Another authoritarian reaction to the vulnerable mini-enlightenment is even more explicitly political. Because of planet-wide plunder and pollution more and more people are going to get poorer and poorer; there will be a natural tendency for people to quarrel over sharing the cake that will be shrinking relative to the number of slice-hunters. The divine right to a high and rising standard of living, proclaimed by the rich and the organised, is pernicious enough in prosperous times; when it becomes the divine right to fight for what we can get and the devil take the hindmost in a floundering world economy - then there will be trouble the like of which we have not ourselves experienced.

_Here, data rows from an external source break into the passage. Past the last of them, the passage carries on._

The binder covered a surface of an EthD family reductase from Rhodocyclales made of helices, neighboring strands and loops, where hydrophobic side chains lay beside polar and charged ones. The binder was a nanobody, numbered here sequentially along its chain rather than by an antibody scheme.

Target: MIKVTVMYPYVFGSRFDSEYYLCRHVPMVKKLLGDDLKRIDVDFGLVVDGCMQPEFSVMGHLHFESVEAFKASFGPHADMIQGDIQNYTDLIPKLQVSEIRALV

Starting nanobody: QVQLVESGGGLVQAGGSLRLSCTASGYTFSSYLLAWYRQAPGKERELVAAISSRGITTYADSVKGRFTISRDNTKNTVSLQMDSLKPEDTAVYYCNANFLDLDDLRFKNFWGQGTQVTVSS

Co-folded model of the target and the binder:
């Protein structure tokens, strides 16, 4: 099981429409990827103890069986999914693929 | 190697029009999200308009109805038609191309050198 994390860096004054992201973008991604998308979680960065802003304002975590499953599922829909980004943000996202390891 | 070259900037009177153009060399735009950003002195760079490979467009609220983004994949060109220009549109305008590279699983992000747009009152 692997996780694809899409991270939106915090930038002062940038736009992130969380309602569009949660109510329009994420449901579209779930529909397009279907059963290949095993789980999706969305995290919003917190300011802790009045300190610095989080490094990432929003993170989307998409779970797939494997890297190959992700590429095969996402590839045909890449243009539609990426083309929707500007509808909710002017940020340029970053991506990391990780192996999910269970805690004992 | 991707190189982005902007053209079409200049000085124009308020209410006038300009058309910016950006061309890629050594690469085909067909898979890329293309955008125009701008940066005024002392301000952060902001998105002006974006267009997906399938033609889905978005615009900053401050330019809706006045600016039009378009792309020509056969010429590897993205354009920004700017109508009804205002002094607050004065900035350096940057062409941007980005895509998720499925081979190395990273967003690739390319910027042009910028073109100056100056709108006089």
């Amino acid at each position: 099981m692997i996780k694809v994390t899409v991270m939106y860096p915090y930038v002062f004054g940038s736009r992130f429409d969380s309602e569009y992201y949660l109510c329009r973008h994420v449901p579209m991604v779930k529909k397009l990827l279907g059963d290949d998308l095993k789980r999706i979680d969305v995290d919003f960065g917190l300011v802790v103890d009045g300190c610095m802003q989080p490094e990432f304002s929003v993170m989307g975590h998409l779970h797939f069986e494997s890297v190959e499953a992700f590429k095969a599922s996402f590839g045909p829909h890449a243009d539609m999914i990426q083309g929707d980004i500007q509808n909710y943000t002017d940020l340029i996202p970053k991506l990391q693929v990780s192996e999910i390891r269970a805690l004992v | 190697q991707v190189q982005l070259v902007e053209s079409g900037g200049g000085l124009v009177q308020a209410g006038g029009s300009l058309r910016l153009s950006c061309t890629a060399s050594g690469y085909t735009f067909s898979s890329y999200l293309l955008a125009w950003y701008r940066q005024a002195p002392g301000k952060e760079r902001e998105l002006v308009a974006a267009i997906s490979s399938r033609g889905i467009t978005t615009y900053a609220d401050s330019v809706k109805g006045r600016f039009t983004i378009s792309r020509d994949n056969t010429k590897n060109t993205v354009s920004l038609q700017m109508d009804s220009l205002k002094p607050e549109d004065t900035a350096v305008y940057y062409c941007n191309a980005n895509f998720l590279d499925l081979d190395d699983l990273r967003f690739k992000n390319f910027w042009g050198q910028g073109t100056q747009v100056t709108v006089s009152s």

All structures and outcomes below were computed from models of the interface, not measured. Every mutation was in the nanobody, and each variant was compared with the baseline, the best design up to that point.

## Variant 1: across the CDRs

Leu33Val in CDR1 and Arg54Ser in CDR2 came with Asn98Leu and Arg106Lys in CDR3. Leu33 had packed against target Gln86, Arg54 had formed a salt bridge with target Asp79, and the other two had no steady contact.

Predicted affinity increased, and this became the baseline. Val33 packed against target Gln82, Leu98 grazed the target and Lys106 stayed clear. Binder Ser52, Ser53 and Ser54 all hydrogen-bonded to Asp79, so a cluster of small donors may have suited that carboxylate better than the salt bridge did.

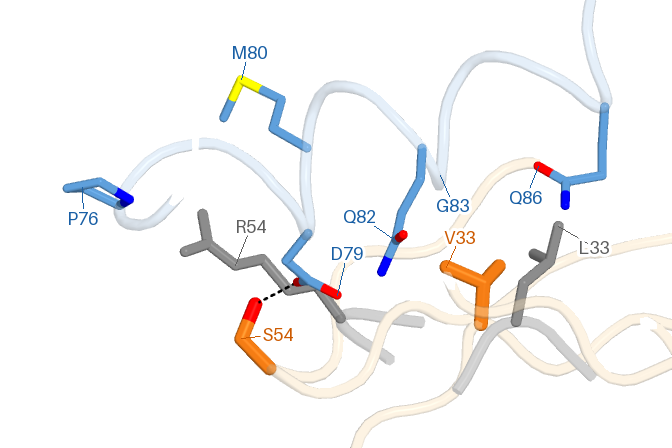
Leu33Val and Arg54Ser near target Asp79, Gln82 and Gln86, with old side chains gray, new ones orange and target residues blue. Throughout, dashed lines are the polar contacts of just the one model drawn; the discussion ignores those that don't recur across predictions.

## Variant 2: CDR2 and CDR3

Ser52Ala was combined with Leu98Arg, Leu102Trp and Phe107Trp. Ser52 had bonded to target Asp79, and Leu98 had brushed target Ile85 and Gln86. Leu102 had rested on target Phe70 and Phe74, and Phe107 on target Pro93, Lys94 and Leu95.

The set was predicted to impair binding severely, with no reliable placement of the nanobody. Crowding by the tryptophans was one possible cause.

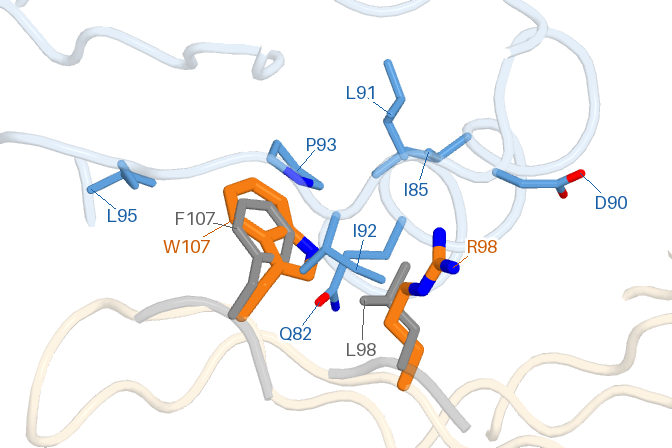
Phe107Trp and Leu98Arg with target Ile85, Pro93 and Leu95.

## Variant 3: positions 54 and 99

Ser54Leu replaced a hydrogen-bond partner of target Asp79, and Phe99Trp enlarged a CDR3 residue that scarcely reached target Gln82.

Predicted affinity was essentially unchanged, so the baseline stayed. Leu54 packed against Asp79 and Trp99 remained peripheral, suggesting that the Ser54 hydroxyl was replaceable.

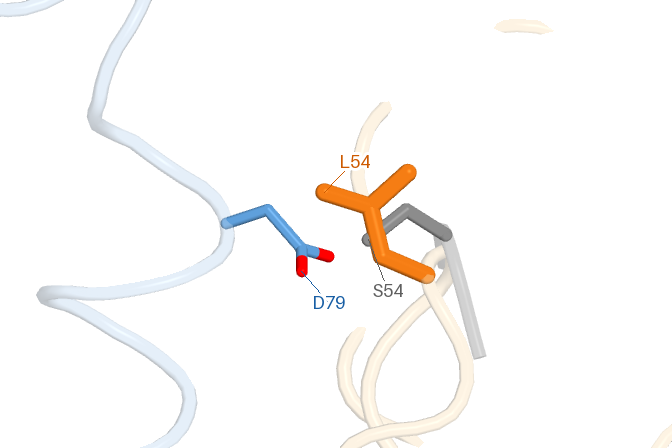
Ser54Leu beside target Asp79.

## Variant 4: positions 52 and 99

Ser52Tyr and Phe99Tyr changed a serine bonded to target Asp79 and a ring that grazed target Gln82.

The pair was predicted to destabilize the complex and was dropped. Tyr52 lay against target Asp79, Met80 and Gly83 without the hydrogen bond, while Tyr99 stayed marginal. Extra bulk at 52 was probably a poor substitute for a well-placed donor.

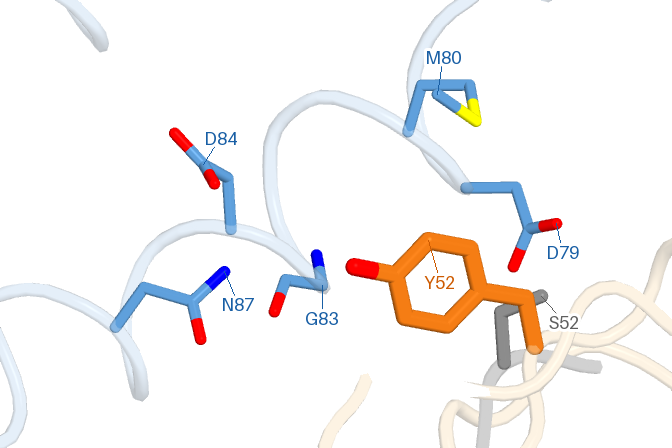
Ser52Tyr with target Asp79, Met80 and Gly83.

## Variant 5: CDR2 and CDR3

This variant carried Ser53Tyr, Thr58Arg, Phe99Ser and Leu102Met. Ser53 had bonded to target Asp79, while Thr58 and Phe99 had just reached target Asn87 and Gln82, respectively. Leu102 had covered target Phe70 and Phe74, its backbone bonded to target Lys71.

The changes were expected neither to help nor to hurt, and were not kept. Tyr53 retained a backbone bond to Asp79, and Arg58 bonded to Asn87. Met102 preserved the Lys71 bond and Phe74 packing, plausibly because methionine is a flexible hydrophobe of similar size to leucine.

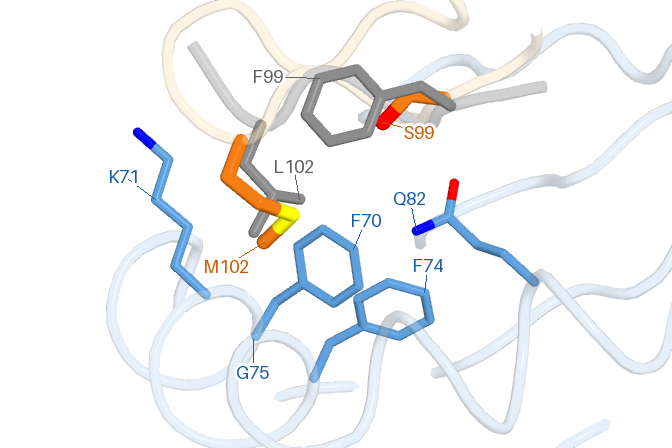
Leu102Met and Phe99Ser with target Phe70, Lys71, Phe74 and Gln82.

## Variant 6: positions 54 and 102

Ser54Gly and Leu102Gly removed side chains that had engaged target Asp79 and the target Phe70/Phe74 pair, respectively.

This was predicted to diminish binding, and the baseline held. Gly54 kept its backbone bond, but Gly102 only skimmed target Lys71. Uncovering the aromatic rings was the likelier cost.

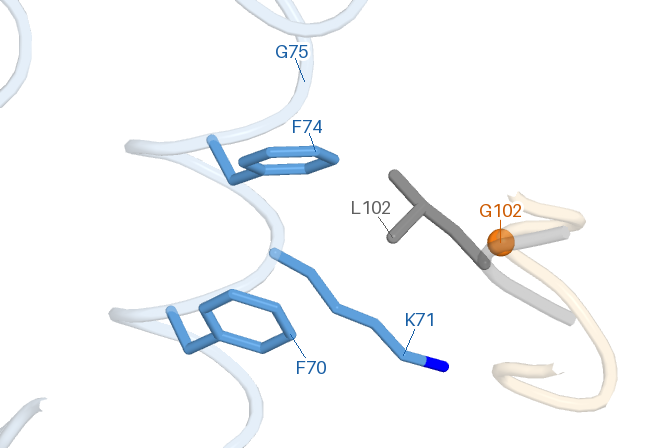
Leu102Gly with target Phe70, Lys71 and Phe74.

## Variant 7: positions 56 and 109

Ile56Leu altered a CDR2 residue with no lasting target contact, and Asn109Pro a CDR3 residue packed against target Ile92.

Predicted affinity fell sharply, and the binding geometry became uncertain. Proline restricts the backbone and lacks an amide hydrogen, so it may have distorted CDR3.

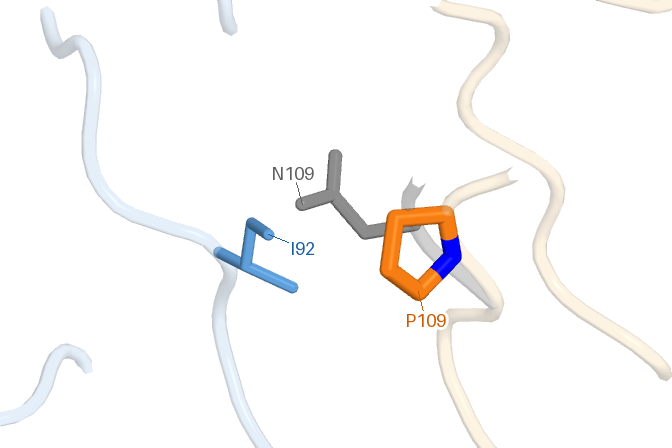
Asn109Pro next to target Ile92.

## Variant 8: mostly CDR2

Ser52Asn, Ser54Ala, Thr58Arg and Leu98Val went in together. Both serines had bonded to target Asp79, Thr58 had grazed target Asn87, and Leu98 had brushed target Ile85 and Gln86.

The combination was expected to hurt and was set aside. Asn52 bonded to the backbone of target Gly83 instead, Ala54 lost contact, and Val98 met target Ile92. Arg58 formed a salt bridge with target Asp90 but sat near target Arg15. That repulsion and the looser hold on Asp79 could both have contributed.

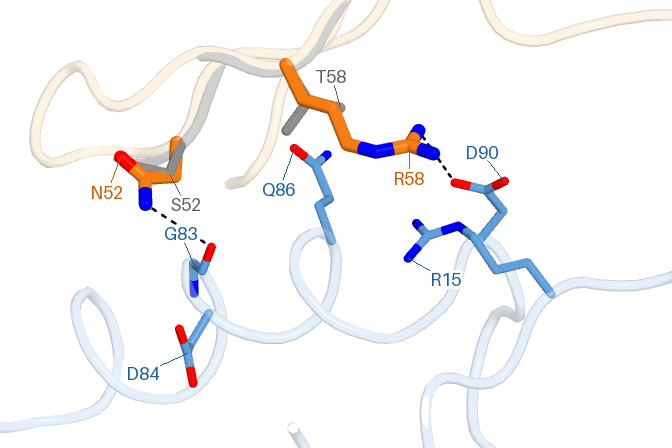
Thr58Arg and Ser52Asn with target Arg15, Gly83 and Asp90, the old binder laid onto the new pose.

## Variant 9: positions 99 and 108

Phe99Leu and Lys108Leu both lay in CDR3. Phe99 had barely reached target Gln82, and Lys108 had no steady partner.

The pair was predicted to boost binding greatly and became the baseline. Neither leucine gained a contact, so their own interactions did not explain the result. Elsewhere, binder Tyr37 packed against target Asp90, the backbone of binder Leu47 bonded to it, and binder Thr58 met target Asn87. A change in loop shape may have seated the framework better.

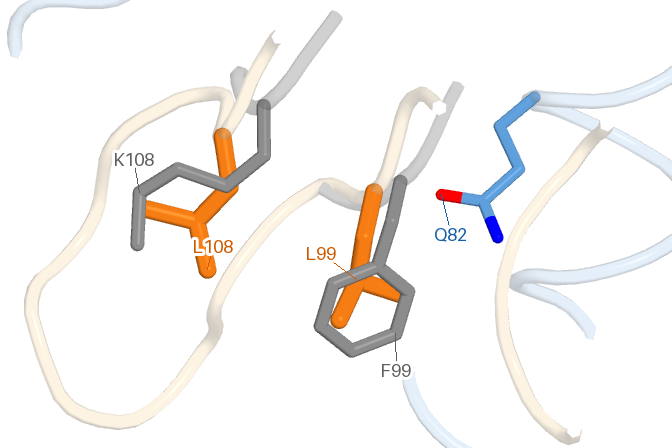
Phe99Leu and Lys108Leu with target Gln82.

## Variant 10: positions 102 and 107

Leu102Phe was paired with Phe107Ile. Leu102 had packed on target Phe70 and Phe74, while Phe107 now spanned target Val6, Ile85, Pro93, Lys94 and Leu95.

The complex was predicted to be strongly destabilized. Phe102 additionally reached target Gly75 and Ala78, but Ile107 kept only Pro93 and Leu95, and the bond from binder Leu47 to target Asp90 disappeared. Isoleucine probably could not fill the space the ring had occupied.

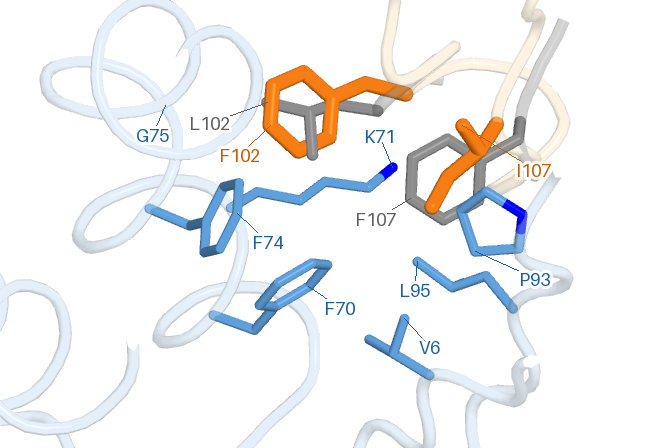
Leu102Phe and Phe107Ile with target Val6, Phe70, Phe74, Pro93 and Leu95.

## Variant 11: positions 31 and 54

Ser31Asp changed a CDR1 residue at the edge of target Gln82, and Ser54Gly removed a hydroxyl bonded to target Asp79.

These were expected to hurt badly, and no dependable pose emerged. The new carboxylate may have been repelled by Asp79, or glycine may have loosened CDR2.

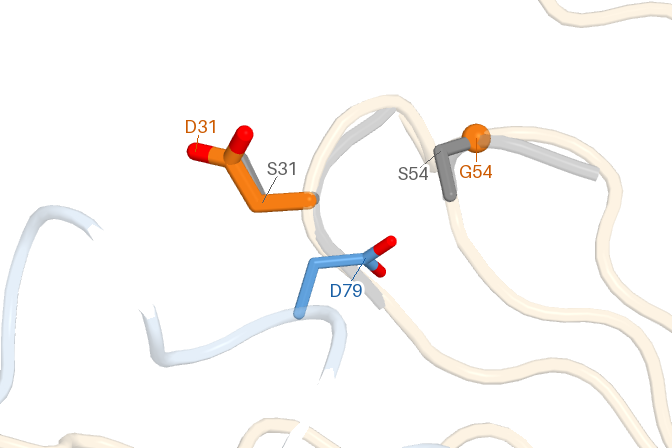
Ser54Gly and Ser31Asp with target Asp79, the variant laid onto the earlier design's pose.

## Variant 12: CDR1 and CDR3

'Discipline' and 'law and order' will be alike both increasingly necessary features of human life and increasingly plausible excuses for gratuitous tyranny exercised by the powerful, the rich and the uncritically enthusiastic. In this last connection, the possibility of tyranny, ostensibly 'green', is a real one. Unfortunately it is not certain that the Green Party (of which I am a somewhat passive member) and its associated pressure groups appreciate fully the excuses for tyranny that the necessary green rethinking of our rights, expectations and lifestyles could generate. Some of us remember, when making a reasonable request, the grim delight exuded by those who would ask us "don't you know there's a war on?" Are we to hear "Don't you know there's a biosphere at risk?" Will there be posters - "Gaia is watching YOU!" Some of us remember, dimly or vividly, black-shirted fascists with their clubs and castor oil bottles promoting a 'New Order'. The shirts being green, the clubs and castor oil being organically produced and the bottles being made of recycled glass, would be of little comfort to the victims.

The second specifically humanist concern is therefore the defence and protection of civil and individual liberties in a world in which these liberties will be under ever increasing threat.

A third area of humanist concern will be increasingly the need for us actually to help people practically as their problems worsen and multiply. In India - a country that seems to be slipping from the primitive sustainable way of life to the unsustainable environmentally destructive mock-western way without passing through a mini-enlightenment in between - the Positive Atheists of Vijayawada are getting on with the job of helping people to help themselves. The Indian Atheists are not merely academically anti-god; they do not compromise with godly superstition as it affects people's lives. They cut straight through the pious cackle, take off their coats and get on with addressing people's needs. In our cosy world - being devalued and brutalised by the year - we will have to be Positive Atheists. We have a lot to learn from our friends in Vijayawada. They are showing people that there is something better than 'putting up with it' in the real here and now on a promissory note about the imaginary hereafter. Of course, we should not despise those religious groups who actually do good where there is a crying need for good to be done but we should never forget that the insidious poison of 'blame the victim' stems from doctrines such as 'original sin' and the 'abuse of free will'. Humanists, we who believe in human worth in this the only life we know, should theoretically be especially willing and uninhibited in helping people in trouble. Our practice does not always match up to this theoretical expectation.

To summarise, our strategy should be to contribute as humanists, not just as serious informed persons in general, to the defence and betterment of human life. We must stick to the humanist point; nobody else can be trusted to do so. In particular we have to combat belief-driven tyranny and help practically those who suffer at its hands. If we humanists cannot define our goals and conduct our work in ways that are both specifically humanist and that relate to the real world then we shall become a marginal discussion group whose agenda is set by other middle class, middle aged, middle everything else people. The human race can do without us if that is all we are. These three thrusts - against religious fanaticism, for civil liberties and for practical leadership to real people in real trouble - could perhaps be appropriate themes for a three-session Conference. How about that then?